Tony Romano & Tyler Brett <I>Township Condo</I> 2008 Courtesy of Clint Roenisch Gallery

If houses are blueprints for living, the shelters in Tony Romano and Tyler Brett’s art propose a radical new lifestyle with a porousness between inside and outside, above ground and below ground, stability and mobility.

In their recent work, the artist duo (also known as T&T) provides upbeat, Photoshopped renderings and tabletop maquettes that imagine off-the-grid survival after an apocalyptic disaster. Their approach melds Swiss Family Robinson–style ingenuity with the comically inverted logic of Fred Flintstone’s Bedrock. Upcycling and downsizing are given equal billing. Sparse and spindly coniferous trees hint at massive deforestation while doubling as living structural uprights. Small crews of resourceful back-to-the-landers generate heat and light by harnessing hydro, solar, wind and geothermal power. Some live and work on elevated platforms supported by pylons (the better for evading flood, fire and pestilence). Others burrow beneath the desert or construct condo towers and townhouses beneath the earth. Scavenging among the relics of modernism, they demote geodesic domes to the status of vestigial follies or halve and invert the once-futuristic structures to trap precipitation.

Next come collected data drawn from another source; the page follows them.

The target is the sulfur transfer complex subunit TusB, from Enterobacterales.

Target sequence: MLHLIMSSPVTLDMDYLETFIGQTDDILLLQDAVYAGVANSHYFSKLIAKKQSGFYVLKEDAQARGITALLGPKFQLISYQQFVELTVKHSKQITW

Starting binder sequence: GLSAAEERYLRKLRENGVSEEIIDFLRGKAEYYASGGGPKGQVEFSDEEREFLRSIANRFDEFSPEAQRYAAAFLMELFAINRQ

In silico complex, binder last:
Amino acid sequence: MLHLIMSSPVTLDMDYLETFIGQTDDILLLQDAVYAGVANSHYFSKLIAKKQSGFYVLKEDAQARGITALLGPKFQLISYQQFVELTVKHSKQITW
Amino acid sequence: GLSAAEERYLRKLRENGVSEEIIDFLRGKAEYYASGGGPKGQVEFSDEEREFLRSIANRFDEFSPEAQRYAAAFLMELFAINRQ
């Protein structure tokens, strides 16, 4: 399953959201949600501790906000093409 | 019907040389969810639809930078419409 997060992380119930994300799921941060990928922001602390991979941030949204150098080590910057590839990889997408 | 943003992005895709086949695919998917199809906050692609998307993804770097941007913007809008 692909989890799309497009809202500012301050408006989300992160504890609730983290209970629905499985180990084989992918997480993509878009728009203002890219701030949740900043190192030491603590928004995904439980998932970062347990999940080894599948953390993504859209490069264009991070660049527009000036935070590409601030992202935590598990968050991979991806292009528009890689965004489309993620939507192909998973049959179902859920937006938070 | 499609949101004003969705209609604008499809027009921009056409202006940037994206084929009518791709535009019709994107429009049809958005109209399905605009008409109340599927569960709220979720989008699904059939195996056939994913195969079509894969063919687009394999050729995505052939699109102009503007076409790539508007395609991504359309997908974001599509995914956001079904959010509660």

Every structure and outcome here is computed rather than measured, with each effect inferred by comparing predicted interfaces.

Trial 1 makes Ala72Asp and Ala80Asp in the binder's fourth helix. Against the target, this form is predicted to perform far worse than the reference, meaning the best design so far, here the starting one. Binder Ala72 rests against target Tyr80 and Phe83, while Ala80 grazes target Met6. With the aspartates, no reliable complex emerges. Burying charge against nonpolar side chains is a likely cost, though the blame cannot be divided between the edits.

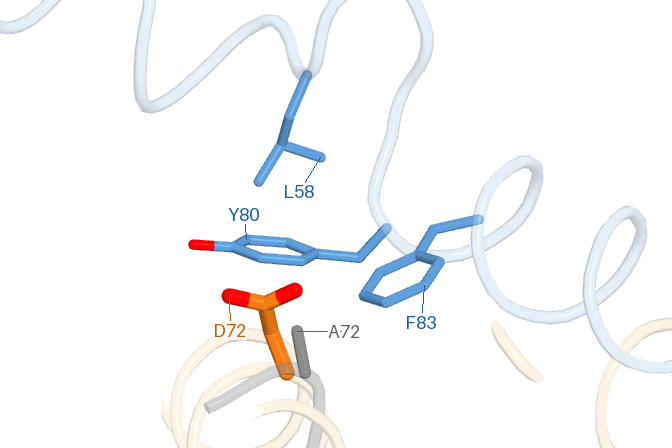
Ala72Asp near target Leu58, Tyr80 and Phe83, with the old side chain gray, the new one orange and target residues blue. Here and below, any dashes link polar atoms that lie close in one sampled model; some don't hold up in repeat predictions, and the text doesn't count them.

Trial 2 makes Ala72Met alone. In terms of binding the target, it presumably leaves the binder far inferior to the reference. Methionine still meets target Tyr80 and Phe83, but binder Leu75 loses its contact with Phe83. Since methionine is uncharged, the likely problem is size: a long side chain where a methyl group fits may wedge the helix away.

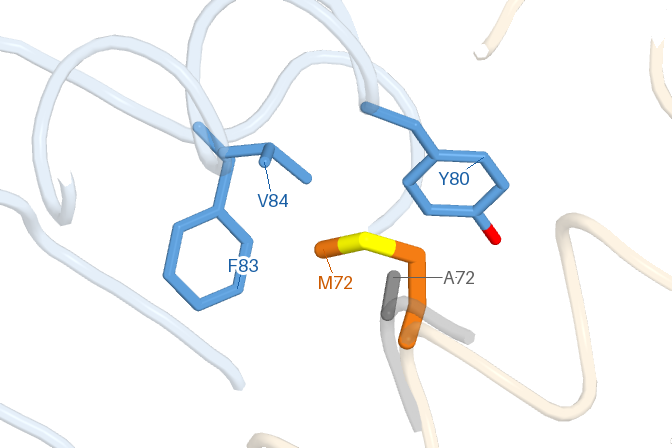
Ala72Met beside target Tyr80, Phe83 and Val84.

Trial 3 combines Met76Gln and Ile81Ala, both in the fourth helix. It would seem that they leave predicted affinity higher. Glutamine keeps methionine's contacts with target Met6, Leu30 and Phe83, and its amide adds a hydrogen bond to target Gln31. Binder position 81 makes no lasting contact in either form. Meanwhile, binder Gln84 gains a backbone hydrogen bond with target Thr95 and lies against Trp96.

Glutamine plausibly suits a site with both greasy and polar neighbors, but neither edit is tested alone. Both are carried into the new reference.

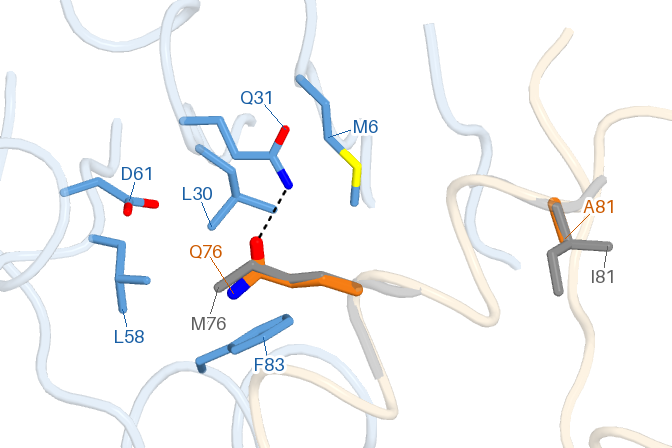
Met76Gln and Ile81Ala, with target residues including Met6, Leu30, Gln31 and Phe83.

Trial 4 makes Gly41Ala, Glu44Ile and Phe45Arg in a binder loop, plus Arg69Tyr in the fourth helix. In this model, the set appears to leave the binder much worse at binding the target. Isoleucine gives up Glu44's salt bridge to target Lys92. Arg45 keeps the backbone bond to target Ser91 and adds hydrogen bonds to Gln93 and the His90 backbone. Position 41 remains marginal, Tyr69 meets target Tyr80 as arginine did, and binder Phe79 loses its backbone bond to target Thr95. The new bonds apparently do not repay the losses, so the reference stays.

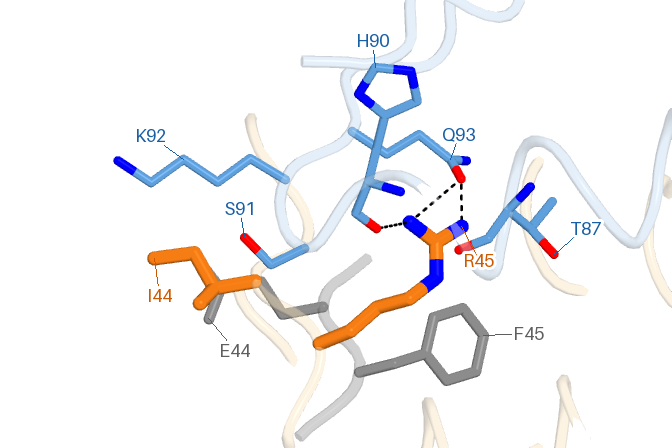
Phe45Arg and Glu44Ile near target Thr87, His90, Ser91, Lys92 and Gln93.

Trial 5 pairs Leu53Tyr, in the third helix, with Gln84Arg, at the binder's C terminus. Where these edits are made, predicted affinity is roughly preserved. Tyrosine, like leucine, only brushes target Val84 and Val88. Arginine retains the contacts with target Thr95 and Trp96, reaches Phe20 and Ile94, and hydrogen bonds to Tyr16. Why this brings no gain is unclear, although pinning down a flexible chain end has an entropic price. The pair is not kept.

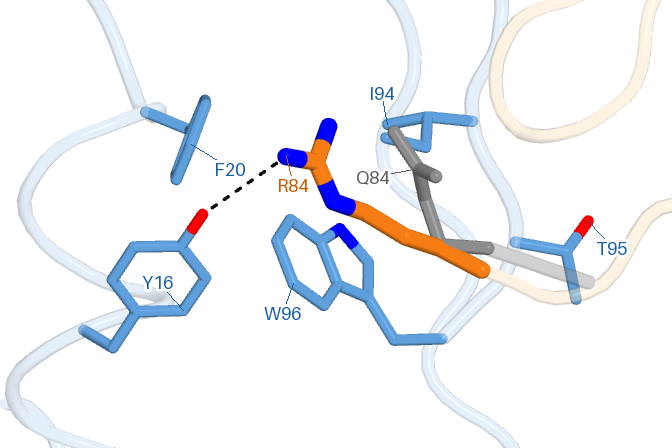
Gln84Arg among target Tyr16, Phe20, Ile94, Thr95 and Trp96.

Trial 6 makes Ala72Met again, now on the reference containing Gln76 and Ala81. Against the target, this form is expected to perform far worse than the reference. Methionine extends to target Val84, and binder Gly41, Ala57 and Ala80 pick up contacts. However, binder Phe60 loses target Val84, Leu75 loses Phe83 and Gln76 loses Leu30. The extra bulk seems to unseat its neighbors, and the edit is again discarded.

With not an animal in sight, the back-to-basics economy is predicated on manual labour. Among the adaptive strategies rendered with delightful precision by T&T, the most notable is “carchitecture.” This hybrid architecture entails jury-rigging defunct cars to create an outhouse (Caprice Latrine), a shower stall (Solar Shower) and the entrance to a mine shaft (Desert Bunker). Their revisionist take on the drive-in movie deploys a hollowed-out car hood as a projection booth for a mini-theatre inside a black hut.

Brett and Romano’s environs, while crisply delineated, remain symbolic and somewhat opaque. Without the cues of their titles, the ostensible purpose of their assemblages of scaffolding, pulleys, conveyor belts, funnels, chutes, hoses and bike parts is elusive. T&T’s compromised future makes up in cautionary ingenuity what it lacks in advanced technology. While the duo is tilling the same topical turf as senior Canadian sculptor Kim Adams, the breadth and quality of their output and the poetic reach of pictures such as Night Lights (a black-on-black nightscape with only pinpricked stars for illumination) cements their reputation as unreconstructed originals.